*** Opening INPUT FOR THIS TASK ***

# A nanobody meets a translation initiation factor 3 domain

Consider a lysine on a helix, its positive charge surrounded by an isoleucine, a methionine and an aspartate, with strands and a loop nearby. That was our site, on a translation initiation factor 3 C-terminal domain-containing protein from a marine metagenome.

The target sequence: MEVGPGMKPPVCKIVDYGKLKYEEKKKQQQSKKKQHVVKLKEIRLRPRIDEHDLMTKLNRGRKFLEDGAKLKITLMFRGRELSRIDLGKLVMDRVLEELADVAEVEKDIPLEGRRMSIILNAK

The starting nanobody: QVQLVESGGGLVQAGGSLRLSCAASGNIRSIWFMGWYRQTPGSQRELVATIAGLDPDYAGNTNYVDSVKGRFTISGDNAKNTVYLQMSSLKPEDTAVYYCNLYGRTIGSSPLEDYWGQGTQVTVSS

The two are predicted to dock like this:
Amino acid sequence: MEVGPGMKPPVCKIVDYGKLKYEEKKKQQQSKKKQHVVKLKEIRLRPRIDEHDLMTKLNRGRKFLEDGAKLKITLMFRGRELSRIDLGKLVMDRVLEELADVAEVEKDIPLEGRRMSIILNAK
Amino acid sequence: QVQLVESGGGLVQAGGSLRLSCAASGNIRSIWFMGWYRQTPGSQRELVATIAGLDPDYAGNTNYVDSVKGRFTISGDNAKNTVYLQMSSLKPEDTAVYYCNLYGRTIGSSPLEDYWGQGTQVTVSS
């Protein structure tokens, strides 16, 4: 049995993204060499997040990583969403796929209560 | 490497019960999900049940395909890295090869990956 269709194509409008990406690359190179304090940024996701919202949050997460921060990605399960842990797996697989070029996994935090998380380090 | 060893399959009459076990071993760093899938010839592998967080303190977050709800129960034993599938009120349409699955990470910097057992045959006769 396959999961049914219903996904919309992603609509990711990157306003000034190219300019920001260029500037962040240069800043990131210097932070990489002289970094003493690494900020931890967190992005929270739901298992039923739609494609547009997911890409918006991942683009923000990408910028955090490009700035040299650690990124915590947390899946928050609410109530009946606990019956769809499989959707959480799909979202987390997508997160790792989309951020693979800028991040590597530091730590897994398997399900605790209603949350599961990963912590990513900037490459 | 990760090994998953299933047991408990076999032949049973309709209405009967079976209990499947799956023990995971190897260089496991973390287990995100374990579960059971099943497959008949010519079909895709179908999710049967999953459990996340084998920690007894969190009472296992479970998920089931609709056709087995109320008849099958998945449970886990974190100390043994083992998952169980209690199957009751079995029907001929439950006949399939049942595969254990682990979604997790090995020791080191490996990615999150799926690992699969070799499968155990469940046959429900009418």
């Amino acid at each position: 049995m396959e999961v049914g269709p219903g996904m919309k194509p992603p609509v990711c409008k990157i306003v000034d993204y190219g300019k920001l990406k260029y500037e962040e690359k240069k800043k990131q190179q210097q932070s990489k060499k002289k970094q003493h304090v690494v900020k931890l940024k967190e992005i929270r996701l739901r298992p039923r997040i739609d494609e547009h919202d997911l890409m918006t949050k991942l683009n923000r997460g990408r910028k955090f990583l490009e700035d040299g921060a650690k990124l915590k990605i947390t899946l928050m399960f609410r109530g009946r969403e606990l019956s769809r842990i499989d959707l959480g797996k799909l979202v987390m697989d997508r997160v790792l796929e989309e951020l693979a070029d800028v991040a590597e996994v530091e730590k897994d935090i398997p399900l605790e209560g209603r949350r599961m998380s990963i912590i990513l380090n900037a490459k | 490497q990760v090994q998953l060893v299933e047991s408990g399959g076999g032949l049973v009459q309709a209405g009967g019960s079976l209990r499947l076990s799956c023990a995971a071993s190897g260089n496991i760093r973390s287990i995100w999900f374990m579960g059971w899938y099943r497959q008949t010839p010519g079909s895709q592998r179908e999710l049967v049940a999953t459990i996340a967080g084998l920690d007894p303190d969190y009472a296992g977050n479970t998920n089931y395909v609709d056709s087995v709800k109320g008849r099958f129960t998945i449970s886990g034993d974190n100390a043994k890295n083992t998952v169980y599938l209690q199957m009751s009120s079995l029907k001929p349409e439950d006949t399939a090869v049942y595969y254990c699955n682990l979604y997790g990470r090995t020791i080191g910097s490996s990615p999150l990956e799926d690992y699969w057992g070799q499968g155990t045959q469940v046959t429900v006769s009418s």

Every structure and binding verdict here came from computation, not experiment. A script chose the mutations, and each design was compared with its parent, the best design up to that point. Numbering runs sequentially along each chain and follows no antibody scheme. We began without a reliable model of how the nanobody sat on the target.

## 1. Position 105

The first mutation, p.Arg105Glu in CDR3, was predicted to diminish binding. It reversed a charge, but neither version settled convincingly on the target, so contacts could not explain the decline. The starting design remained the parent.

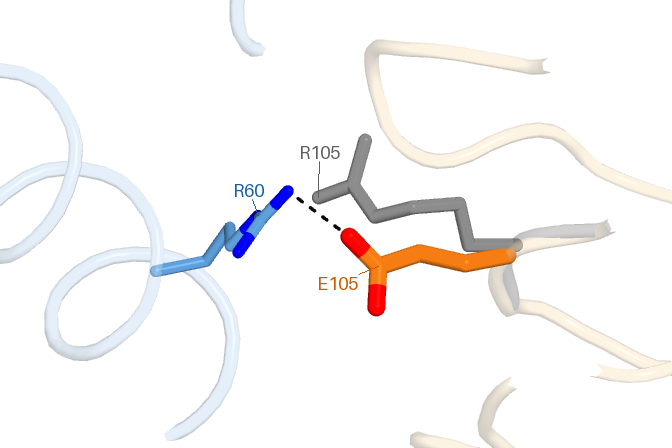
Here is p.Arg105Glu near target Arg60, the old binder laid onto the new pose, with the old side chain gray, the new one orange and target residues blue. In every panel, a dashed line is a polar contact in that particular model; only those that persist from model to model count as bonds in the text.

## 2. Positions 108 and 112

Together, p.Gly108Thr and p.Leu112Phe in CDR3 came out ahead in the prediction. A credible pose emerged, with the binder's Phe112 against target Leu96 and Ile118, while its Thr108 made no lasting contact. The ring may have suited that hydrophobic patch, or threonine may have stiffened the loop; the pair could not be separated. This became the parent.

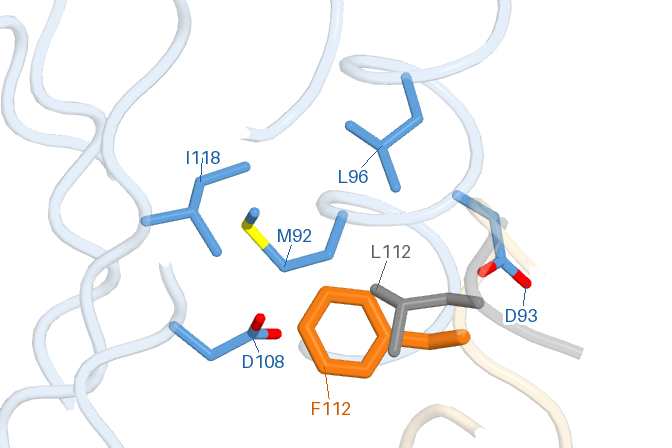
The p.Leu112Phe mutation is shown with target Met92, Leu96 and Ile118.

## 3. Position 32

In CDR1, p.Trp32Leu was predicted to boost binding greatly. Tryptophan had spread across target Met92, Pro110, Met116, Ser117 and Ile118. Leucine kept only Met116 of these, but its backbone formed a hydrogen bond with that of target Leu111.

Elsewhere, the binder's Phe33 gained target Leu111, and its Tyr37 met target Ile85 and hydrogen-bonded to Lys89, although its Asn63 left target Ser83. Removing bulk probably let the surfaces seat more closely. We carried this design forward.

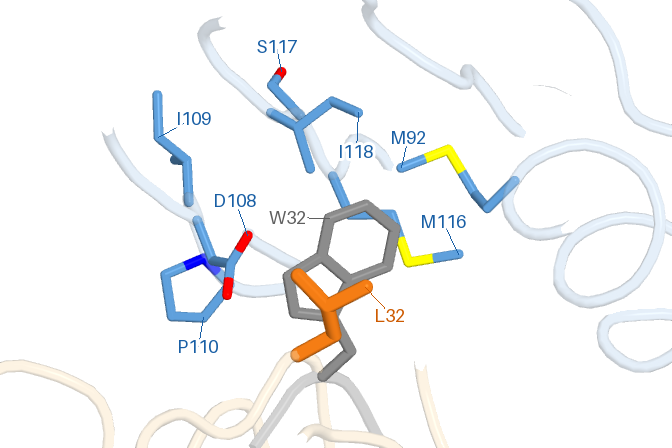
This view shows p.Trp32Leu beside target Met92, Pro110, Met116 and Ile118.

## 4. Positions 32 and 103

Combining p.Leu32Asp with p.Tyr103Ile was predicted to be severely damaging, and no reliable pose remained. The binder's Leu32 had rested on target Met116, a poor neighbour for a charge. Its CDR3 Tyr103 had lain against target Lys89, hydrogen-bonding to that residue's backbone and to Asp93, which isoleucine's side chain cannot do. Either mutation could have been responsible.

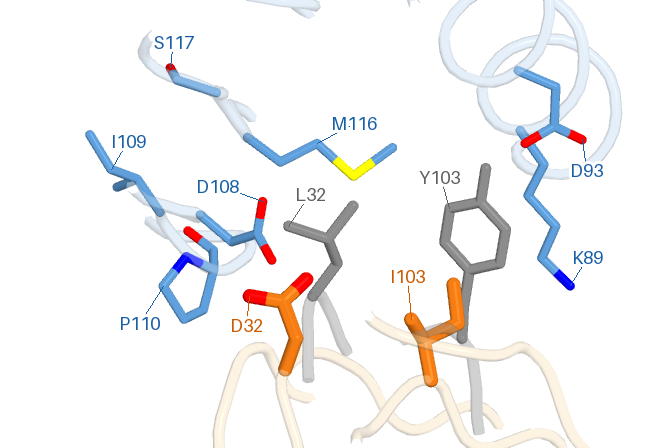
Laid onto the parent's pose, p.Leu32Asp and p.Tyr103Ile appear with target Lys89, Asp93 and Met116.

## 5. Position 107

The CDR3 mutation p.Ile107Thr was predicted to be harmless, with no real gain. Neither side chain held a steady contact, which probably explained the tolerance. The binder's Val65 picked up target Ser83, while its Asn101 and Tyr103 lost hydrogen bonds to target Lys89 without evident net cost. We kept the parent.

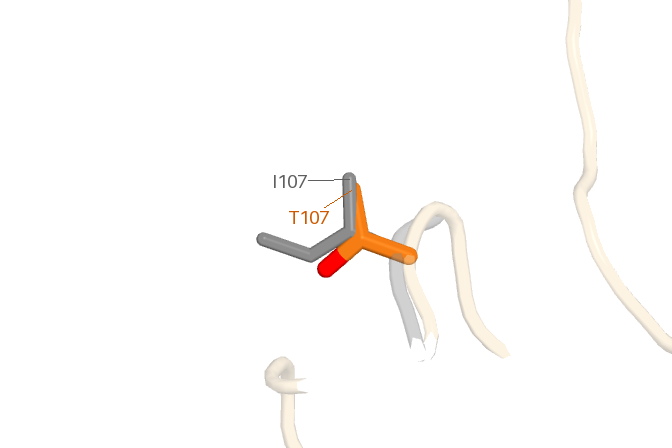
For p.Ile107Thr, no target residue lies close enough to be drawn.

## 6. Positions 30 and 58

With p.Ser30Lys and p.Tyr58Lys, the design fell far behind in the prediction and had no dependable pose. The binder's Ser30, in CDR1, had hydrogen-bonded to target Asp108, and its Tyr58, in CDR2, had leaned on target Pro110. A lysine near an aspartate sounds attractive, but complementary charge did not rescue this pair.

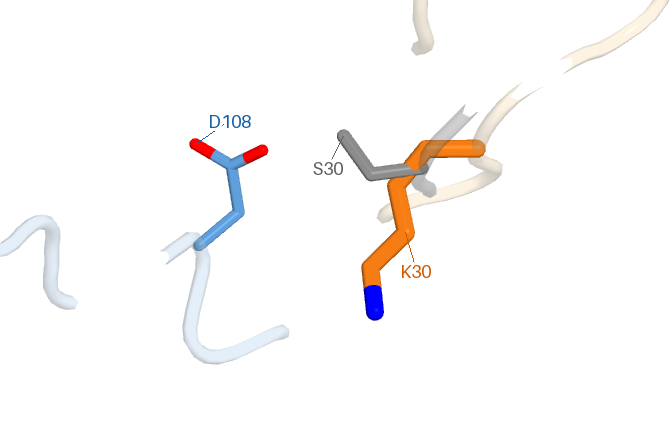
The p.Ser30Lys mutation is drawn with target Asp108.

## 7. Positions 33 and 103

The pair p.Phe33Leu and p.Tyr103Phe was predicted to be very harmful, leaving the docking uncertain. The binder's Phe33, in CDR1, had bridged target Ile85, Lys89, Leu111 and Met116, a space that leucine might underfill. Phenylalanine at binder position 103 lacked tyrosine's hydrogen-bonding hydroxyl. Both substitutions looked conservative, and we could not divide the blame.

*** Closing INPUT FOR THIS TASK ***

* EXERCISE *
What's needed is an exact copy of the records above from the line containing "Together, p.Gly108Thr and" down to the line containing "In CDR1, p.Trp32Leu", both included, without any pictures.

* TASK ANSWER *
Together, p.Gly108Thr and p.Leu112Phe in CDR3 came out ahead in the prediction. A credible pose emerged, with the binder's Phe112 against target Leu96 and Ile118, while its Thr108 made no lasting contact. The ring may have suited that hydrophobic patch, or threonine may have stiffened the loop; the pair could not be separated. This became the parent.

The p.Leu112Phe mutation is shown with target Met92, Leu96 and Ile118.

## 3. Position 32

In CDR1, p.Trp32Leu was predicted to boost binding greatly. Tryptophan had spread across target Met92, Pro110, Met116, Ser117 and Ile118. Leucine kept only Met116 of these, but its backbone formed a hydrogen bond with that of target Leu111.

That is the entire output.